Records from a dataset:
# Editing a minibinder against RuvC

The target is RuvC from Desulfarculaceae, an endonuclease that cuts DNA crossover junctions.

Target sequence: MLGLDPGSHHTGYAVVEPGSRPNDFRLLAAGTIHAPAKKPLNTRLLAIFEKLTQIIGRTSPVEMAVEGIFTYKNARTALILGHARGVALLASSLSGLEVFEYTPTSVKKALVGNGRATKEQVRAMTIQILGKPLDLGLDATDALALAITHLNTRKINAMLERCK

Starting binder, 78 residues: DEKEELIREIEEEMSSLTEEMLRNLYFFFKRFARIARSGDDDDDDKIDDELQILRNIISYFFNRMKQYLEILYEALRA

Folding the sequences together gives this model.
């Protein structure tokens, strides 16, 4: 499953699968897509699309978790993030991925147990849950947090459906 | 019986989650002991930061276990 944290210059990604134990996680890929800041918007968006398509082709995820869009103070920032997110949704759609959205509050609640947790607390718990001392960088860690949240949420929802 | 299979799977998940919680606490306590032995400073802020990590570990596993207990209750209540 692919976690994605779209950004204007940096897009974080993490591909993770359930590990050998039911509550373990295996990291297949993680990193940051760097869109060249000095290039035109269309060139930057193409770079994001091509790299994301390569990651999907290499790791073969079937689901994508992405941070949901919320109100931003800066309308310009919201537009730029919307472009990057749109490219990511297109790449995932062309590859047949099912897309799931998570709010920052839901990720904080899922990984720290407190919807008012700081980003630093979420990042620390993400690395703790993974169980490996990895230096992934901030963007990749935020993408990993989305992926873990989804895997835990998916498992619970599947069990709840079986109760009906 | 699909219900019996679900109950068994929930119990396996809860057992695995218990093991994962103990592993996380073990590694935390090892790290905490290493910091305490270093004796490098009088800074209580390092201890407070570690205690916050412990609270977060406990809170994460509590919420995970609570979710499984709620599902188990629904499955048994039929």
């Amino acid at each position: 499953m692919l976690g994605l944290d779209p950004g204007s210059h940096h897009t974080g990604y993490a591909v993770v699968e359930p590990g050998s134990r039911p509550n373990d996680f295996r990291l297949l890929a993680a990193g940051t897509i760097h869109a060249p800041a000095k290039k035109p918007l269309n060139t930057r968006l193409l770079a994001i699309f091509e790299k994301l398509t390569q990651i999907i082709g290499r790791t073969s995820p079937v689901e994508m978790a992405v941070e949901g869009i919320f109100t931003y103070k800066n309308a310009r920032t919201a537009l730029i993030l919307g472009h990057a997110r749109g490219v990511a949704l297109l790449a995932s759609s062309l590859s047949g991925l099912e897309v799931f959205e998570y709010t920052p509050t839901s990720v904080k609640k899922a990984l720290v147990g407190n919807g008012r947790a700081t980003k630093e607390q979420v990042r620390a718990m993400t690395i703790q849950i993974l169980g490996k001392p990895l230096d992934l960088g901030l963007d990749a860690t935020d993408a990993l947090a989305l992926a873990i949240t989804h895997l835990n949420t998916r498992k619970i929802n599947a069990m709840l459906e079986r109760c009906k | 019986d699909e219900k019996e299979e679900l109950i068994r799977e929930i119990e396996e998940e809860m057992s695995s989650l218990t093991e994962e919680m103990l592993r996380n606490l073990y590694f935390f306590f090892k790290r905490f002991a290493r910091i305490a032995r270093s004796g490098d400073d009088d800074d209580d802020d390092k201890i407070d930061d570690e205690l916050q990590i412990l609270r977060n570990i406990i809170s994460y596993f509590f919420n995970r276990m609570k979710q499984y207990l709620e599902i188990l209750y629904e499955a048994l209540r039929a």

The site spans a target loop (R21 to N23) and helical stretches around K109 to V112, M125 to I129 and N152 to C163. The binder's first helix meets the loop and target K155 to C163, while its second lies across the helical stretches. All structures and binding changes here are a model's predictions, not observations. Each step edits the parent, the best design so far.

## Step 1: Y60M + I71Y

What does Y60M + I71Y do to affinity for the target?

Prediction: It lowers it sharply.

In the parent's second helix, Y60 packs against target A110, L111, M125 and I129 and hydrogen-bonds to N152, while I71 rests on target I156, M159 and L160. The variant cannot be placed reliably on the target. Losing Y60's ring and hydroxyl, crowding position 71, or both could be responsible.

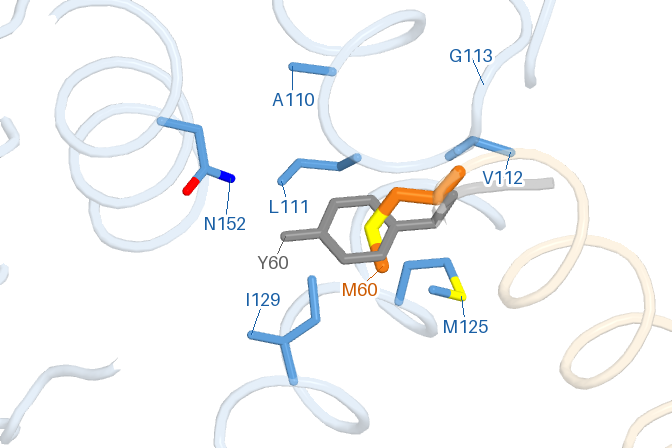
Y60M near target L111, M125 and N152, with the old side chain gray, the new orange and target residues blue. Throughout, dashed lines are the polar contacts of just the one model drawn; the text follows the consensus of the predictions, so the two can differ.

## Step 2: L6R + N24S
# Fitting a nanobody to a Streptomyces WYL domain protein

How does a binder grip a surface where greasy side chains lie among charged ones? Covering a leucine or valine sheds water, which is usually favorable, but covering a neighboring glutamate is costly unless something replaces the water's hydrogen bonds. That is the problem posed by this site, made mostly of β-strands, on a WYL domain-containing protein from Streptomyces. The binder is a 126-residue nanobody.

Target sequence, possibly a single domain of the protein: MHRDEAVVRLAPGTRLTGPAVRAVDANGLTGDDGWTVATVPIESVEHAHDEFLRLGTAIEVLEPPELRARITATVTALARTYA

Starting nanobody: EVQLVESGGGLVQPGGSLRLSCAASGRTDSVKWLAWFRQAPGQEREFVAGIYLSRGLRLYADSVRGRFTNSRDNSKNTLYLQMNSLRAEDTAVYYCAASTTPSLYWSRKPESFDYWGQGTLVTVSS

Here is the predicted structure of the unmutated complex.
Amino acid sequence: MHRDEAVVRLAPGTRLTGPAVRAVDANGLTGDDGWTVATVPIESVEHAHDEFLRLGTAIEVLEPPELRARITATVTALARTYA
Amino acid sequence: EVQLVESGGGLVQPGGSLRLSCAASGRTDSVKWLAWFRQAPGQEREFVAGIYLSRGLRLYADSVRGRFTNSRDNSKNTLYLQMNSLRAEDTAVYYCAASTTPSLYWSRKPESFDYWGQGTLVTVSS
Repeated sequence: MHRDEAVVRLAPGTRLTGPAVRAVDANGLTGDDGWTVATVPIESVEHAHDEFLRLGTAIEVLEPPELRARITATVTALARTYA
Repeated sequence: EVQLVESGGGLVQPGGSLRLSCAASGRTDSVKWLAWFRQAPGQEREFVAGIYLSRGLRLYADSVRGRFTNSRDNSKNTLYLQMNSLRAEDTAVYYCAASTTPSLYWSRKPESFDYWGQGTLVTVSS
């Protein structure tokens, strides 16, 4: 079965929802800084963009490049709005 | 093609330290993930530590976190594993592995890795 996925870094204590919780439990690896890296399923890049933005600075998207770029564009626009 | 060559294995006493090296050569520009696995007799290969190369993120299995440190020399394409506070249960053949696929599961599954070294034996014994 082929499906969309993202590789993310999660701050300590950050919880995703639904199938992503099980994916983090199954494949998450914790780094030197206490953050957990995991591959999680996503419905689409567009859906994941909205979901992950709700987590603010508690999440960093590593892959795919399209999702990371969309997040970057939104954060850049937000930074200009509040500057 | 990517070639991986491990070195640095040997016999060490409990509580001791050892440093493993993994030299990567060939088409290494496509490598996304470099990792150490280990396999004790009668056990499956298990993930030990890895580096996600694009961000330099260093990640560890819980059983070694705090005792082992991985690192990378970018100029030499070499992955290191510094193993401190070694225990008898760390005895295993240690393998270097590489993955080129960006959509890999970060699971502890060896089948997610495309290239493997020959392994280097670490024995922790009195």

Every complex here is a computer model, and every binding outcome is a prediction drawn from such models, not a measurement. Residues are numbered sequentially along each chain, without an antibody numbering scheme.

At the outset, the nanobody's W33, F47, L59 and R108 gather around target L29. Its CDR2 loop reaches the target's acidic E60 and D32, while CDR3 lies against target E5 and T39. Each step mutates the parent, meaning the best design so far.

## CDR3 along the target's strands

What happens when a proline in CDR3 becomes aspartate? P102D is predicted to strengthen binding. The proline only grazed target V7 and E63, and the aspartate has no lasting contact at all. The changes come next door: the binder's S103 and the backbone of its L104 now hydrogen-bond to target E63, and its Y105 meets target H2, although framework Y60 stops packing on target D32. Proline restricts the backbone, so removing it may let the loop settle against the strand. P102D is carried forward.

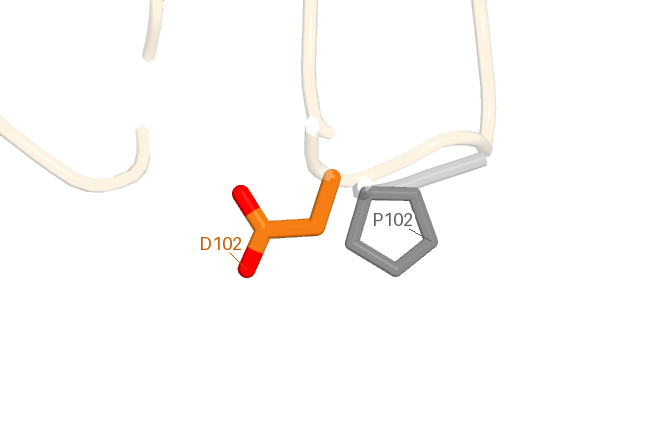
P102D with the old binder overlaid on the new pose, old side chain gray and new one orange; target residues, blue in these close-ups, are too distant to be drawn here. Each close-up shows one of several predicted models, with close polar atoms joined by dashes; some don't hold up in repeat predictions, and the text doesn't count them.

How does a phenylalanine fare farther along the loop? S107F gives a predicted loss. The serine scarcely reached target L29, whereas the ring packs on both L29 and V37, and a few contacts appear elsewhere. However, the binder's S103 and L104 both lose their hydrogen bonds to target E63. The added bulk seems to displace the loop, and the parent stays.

--

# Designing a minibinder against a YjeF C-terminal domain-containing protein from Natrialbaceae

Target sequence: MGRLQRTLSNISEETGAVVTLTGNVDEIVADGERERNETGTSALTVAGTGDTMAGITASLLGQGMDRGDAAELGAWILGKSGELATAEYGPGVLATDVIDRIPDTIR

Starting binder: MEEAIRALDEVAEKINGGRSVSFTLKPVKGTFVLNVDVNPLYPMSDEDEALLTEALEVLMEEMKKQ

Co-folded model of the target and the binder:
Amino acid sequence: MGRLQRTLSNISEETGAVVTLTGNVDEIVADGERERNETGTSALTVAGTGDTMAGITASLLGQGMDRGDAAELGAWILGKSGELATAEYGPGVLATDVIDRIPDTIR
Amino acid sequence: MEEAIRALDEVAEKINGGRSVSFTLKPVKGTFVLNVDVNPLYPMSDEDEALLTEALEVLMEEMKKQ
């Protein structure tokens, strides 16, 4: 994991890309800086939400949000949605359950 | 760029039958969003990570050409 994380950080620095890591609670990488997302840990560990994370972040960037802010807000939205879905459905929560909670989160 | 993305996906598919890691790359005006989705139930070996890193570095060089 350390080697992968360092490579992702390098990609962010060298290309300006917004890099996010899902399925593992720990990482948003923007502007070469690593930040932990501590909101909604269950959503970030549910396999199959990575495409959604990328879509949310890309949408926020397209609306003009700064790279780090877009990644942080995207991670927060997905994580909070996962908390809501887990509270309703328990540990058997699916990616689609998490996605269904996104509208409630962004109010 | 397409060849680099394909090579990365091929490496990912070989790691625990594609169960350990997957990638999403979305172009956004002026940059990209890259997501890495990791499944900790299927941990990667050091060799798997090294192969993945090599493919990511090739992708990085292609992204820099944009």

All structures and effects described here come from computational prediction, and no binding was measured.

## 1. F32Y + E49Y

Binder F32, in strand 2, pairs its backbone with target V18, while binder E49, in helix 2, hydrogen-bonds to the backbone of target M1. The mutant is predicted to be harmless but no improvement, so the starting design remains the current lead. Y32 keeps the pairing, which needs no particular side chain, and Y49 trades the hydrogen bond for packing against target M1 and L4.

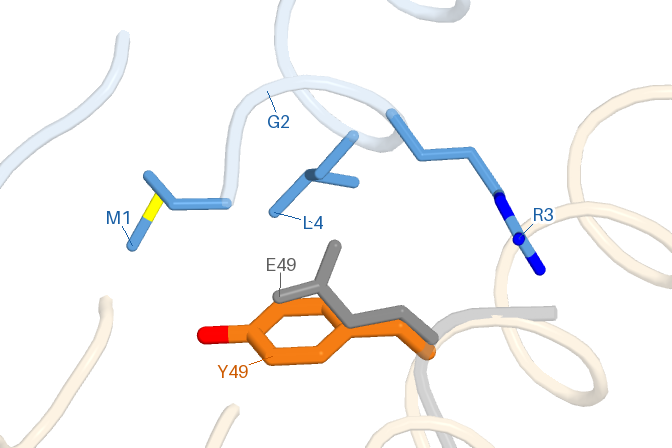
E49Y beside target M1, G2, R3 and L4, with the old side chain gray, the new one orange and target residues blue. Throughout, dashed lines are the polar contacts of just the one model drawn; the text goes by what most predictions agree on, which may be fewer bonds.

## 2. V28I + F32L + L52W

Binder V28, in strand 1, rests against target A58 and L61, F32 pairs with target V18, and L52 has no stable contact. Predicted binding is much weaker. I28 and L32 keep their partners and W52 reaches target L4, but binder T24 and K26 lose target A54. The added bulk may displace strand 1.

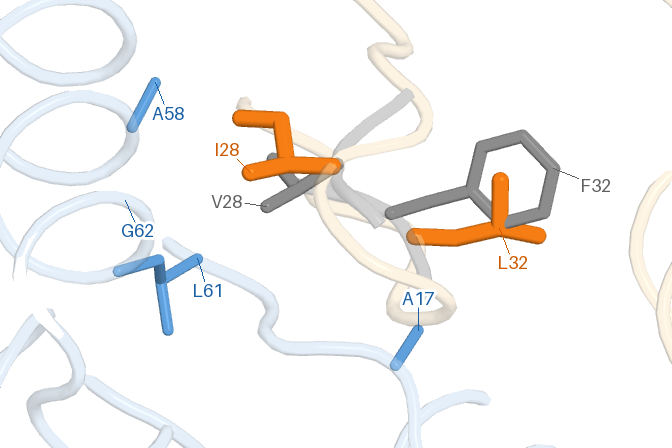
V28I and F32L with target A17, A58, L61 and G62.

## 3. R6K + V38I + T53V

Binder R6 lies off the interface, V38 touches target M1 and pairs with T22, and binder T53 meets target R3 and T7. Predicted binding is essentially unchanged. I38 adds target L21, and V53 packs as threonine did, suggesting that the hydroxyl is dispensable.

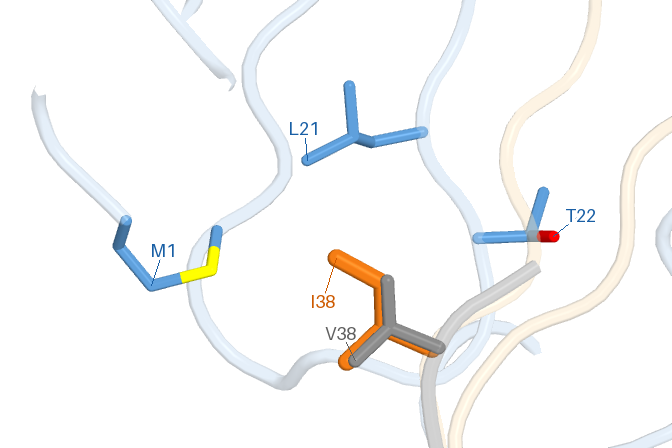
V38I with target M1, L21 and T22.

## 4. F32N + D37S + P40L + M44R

==

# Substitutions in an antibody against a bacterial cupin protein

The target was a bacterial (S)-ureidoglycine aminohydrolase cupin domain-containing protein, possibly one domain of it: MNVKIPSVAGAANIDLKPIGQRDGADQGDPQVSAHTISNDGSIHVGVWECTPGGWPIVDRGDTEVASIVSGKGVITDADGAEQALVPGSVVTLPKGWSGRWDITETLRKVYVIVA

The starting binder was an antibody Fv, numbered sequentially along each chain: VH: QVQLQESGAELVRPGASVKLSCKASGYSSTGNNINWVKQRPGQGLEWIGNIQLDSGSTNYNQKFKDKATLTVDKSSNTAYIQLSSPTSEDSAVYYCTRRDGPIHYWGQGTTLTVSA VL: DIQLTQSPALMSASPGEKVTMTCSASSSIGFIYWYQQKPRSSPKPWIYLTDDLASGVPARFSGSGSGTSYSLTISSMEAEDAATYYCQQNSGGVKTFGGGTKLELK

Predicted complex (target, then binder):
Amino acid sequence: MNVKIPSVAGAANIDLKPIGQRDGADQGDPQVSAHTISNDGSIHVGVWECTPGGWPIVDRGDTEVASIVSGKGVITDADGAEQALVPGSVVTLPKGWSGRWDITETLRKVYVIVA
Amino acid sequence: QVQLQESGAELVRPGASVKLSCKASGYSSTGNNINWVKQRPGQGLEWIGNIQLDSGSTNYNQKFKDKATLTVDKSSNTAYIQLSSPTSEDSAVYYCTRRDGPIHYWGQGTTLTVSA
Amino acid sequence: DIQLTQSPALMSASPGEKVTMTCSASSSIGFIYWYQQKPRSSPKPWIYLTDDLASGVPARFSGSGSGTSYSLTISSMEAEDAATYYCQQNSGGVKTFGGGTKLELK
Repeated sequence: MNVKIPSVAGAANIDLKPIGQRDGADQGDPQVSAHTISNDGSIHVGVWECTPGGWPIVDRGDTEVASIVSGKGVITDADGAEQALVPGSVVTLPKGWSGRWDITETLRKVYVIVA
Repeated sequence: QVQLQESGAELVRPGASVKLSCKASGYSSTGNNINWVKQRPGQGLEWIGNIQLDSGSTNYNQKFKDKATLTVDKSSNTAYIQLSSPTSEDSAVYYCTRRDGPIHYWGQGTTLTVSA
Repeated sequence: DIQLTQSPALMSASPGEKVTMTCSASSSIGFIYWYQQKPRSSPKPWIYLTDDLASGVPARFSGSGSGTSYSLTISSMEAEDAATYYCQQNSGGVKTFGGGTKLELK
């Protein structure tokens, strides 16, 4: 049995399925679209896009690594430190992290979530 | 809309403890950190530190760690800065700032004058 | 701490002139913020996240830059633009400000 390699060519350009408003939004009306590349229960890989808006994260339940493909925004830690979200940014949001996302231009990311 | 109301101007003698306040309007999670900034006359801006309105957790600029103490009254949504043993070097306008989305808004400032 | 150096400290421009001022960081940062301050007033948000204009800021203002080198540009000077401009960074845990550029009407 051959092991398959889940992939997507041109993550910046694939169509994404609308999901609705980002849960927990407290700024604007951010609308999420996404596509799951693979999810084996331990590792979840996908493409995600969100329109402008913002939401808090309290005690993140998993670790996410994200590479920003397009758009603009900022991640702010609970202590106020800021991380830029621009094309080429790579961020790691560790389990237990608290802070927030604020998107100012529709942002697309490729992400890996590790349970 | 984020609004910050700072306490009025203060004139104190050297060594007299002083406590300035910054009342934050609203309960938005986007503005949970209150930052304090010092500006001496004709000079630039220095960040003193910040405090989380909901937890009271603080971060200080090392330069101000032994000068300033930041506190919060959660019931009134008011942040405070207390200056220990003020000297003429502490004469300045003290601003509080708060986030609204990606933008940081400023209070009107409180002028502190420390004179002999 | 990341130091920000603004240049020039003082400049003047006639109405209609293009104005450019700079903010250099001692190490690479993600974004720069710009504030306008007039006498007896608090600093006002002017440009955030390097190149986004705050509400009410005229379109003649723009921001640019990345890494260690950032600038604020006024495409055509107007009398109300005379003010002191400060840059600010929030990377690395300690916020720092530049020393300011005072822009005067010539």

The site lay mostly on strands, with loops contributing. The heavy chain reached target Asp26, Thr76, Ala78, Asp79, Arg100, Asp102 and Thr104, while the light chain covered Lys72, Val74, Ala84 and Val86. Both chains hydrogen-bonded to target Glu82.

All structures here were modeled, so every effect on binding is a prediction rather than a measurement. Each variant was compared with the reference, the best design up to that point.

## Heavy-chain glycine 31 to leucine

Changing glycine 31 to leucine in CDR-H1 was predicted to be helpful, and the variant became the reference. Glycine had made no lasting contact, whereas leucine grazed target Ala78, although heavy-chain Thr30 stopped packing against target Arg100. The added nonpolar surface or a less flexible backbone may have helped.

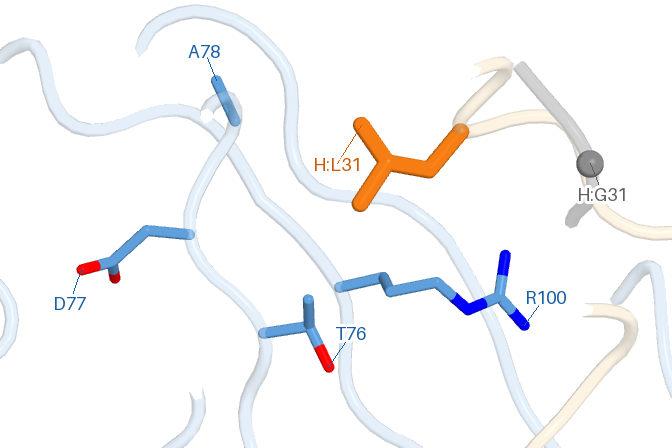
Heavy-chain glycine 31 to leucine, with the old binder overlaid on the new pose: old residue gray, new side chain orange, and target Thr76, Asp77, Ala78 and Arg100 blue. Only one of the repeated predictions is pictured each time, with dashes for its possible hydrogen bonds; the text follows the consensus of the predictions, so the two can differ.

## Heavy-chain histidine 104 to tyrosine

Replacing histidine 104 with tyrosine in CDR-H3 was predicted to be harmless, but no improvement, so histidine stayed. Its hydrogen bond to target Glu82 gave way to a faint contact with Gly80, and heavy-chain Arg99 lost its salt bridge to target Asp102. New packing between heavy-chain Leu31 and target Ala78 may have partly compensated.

• **WORK REQUEST**
Copy range, inclusive: the line holding "At the outset, the" to the line holding "## CDR3 along the target's strands". Reproduce exactly those lines of the records above and no others.

• **PROBLEM SOLUTION**
At the outset, the nanobody's W33, F47, L59 and R108 gather around target L29. Its CDR2 loop reaches the target's acidic E60 and D32, while CDR3 lies against target E5 and T39. Each step mutates the parent, meaning the best design so far.

## CDR3 along the target's strands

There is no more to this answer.